Another point of discussion is in understanding the difference between the average primary adherence of 91.7% and the maximum of 98.5%. There might be several reasonable explanations. 1) Provider confidence makes a difference. When physicians have familiarity with the InstyMeds automated dispenser, they can more persuasively convince their patients to obtain their medications. 2) Long-term presence in a community. As patients have multiple exposures to the concept of automated dispensing, they become more familiar and comfortable with the device. In patient polling, 97.9% of a sample of 6,449 respondents said they would use the dispenser again. A total of 95.0% of the respondents rated their overall experience as high. Having positive experiences with the technology means long-term adoption and higher rates of primary adherence.
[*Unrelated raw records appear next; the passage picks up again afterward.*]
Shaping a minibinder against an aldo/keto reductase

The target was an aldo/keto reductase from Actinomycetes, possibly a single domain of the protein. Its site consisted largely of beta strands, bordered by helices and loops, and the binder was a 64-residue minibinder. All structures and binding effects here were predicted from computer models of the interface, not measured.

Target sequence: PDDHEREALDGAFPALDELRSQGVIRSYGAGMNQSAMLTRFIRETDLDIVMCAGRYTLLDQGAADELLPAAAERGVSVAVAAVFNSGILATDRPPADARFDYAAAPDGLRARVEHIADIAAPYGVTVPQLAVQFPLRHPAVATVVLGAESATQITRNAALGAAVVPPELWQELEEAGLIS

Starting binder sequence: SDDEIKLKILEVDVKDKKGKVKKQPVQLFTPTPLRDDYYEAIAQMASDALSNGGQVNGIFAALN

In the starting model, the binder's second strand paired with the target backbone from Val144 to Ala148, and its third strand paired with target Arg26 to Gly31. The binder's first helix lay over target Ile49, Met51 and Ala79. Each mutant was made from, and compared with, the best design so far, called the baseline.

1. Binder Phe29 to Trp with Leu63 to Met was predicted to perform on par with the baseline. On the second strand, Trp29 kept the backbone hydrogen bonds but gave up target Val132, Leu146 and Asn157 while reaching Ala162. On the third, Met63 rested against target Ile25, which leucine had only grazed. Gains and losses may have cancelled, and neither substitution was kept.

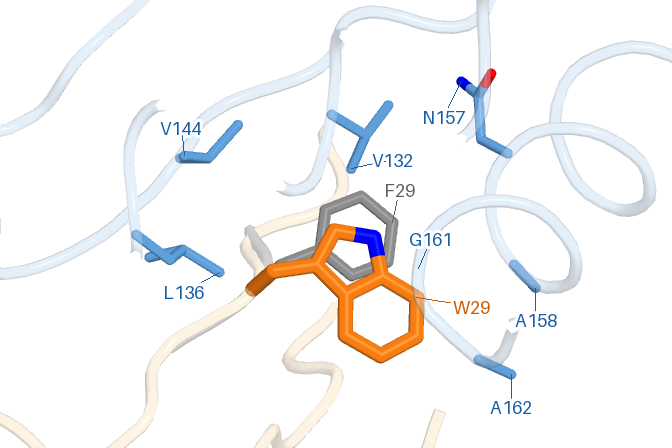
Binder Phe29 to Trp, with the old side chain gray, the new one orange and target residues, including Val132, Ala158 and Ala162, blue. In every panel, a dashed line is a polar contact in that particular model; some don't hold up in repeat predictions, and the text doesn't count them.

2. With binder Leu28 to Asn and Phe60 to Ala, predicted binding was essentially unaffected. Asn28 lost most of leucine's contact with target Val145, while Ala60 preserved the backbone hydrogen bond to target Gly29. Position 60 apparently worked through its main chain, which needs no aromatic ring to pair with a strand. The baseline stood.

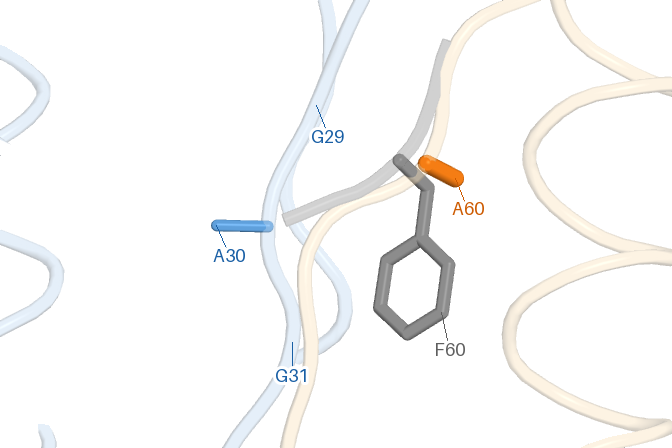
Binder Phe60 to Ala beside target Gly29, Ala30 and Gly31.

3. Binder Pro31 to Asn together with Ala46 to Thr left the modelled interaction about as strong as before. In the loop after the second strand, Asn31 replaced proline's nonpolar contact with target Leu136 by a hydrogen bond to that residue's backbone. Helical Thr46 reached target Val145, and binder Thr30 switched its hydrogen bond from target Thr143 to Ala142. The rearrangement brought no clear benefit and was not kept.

Practitioners seeking to improve the primary medication adherence of their patients, until recently, had to either build an on-site pharmacy or absorb numerous back-end obligations of physician dispensing. These include inventory management, billing, regulatory reporting, purchasing repackaged wholesale medicine, labeling, and dispensing. InstyMeds is a unique solution as it automates these many obligations for the provider, while maintaining a high rate of adherence. This study found that InstyMeds’ ED installations have an average primary adherence rate of 91.7% with an upper level at 98.5%. Improved adherence over the national rate should lead to better patient outcomes, fewer return visits, and lower healthcare costs. Future research could seek to elucidate what factors enable some installations to have almost complete primary adherence with their InstyMeds dispensers.
The author thanks Brad Schraut for the tremendous support and the time taken to discuss the scale and scope of medication nonadherence. The author thanks Pratik Khetiya for helping to de-identify patient and customer data and for verifying the validity of database queries.
The author reports no conflicts of interest in this work.